Multistability, intermittency and hybrid transitions in social contagion models on hypergraphs

TL;DR

This paper explores complex behaviors like multistability and intermittency in social contagion models on hypergraphs, revealing how community structures and bridges influence phase transitions and dynamics.

Contribution

It introduces a hypergraph-based model for social contagion that uncovers rich phenomena such as hybrid phase transitions, multistability, and intermittency, advancing understanding of group interactions.

Findings

Multistability and intermittency arise from bimodal state distributions.

Community structures and bridges significantly affect the dynamics.

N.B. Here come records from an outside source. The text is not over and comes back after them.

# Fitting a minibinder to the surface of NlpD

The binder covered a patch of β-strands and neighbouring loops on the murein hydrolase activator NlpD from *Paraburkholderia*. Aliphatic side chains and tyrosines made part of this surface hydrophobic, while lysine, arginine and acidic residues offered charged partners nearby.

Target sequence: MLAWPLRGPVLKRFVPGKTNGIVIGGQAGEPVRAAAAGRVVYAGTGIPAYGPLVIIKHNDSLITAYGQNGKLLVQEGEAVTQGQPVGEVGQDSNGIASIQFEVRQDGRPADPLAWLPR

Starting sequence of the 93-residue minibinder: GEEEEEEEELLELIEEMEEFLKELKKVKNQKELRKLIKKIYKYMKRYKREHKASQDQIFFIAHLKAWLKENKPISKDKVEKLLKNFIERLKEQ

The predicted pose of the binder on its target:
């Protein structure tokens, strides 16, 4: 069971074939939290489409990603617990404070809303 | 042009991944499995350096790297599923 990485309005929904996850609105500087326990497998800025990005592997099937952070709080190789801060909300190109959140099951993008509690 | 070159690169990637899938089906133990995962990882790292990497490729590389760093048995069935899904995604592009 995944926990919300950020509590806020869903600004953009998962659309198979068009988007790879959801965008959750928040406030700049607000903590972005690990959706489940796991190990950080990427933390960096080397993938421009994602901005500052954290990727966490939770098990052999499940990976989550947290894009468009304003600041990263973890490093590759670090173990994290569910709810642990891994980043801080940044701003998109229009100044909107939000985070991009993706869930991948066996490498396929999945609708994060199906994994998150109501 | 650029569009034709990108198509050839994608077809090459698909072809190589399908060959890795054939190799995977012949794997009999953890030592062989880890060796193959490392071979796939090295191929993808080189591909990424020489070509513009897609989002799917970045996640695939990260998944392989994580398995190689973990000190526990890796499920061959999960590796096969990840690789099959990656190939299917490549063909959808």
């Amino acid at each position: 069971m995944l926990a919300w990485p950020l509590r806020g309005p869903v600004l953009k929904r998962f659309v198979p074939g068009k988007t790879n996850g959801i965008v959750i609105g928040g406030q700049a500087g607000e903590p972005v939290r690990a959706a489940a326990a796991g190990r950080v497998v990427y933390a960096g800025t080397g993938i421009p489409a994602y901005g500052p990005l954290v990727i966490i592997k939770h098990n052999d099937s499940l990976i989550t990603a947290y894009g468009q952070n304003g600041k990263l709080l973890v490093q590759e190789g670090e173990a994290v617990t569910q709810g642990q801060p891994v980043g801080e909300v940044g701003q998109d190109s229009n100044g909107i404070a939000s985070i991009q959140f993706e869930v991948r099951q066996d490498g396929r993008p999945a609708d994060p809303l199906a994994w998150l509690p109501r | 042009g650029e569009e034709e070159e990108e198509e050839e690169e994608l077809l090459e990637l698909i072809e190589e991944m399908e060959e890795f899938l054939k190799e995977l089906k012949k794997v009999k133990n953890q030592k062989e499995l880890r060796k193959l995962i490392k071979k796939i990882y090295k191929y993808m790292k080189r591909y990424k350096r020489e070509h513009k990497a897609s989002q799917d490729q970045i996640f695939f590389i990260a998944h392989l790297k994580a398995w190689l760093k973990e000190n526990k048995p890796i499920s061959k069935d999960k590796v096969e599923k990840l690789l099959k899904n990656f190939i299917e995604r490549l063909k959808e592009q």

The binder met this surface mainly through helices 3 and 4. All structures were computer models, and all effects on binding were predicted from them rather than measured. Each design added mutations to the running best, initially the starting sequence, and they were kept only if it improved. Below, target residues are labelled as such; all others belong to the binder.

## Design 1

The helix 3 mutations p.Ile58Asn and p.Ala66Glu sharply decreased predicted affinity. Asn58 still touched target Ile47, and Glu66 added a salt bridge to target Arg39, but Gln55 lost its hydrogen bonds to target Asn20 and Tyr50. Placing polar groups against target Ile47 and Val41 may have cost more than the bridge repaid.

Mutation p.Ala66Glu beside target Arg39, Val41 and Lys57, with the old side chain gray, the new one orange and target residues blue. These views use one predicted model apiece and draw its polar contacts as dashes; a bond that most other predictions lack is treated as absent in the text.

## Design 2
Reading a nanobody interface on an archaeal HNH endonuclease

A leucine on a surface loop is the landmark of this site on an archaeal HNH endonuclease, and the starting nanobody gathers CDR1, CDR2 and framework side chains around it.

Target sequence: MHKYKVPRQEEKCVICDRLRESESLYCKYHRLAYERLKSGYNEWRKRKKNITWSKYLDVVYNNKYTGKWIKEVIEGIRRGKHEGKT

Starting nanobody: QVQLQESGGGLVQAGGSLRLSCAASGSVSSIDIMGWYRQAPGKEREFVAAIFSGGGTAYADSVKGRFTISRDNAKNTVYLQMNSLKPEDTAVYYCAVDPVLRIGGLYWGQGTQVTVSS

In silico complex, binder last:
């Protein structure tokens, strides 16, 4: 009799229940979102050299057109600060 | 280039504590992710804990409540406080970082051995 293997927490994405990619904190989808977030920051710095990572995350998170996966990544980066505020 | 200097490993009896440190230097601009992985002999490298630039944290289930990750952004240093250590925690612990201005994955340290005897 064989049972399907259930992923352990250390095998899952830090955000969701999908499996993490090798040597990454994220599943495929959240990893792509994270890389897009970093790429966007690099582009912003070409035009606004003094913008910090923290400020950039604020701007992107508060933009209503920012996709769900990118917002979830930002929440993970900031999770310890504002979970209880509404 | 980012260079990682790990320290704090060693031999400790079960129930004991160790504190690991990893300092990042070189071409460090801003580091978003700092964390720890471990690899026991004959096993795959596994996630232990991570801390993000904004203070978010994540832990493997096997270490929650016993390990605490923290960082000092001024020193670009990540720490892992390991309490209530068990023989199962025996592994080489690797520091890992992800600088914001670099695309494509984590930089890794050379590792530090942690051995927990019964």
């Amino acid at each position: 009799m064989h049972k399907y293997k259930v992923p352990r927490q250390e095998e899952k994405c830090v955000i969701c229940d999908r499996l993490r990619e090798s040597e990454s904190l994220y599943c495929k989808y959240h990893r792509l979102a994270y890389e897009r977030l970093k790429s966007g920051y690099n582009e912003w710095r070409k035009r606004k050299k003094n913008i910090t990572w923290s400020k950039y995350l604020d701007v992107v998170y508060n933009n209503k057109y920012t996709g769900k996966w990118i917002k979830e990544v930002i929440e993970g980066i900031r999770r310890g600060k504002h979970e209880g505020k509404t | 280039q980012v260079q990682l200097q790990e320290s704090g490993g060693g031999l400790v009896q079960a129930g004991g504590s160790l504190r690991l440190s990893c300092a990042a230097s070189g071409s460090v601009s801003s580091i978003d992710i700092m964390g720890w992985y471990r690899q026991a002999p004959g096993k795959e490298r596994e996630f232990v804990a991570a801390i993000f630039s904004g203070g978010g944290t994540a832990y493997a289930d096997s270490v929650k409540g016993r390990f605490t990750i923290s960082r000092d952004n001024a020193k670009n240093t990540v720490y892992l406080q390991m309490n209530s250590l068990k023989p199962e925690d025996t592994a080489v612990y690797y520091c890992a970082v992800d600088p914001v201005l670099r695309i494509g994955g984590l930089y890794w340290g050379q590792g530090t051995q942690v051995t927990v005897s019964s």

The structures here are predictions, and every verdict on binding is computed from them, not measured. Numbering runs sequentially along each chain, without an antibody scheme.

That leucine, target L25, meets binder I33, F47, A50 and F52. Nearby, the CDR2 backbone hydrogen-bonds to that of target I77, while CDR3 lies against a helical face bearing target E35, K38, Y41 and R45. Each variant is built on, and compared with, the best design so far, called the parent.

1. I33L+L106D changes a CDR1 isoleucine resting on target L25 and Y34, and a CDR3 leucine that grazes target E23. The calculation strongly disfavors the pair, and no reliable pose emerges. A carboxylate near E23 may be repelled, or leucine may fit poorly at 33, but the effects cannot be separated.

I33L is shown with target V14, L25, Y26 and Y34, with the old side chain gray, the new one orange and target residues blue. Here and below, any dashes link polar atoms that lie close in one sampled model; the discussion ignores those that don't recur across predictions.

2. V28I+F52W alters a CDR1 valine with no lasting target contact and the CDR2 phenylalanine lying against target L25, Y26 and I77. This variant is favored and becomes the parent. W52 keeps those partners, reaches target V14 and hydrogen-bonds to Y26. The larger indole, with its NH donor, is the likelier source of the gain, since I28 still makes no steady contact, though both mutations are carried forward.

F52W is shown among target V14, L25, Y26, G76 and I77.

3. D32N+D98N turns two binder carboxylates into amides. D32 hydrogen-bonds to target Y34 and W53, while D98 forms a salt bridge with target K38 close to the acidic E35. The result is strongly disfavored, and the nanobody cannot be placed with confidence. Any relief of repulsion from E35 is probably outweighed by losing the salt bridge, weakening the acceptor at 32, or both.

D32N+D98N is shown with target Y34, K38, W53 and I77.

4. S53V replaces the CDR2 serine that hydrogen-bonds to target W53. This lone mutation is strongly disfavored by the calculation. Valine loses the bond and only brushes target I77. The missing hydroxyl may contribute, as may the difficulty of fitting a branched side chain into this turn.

Hybrid phase transitions are compatible with observed order parameter behaviors.

Abstract

Although ubiquitous, interactions of groups of individuals (e.g., modern messaging applications, group meetings, or even a parliament discussion) are not yet thoroughly studied. Frequently, single-groups are modeled as critical-mass dynamics, which is a widespread concept used not only by academics but also by politicians and the media. However, less explored questions are how a collection of groups will behave and how the intersection between these groups might change the global dynamics. Here, we formulate this process in terms of binary state dynamics on hypergraphs. We showed that our model has a very rich and unexpected behavior that goes beyond discontinuous transitions. In particular, we might have multistability and intermittency as a consequence of bimodal state distributions. By using artificial random models, we demonstrated that this phenomenology could be associated with community structures. Specifically, we might have multistability or intermittency by controlling the number of bridges between two communities with different densities. The introduction of bridges destroys multistability but creates an intermittent behavior. Furthermore, we provide an analytical formulation showing that the observed pattern for the order parameter and susceptibility are compatible with hybrid phase transitions. Our findings open new paths for research, ranging from physics, on the formal calculation of quantities of interest, to social sciences, where new experiments can be designed.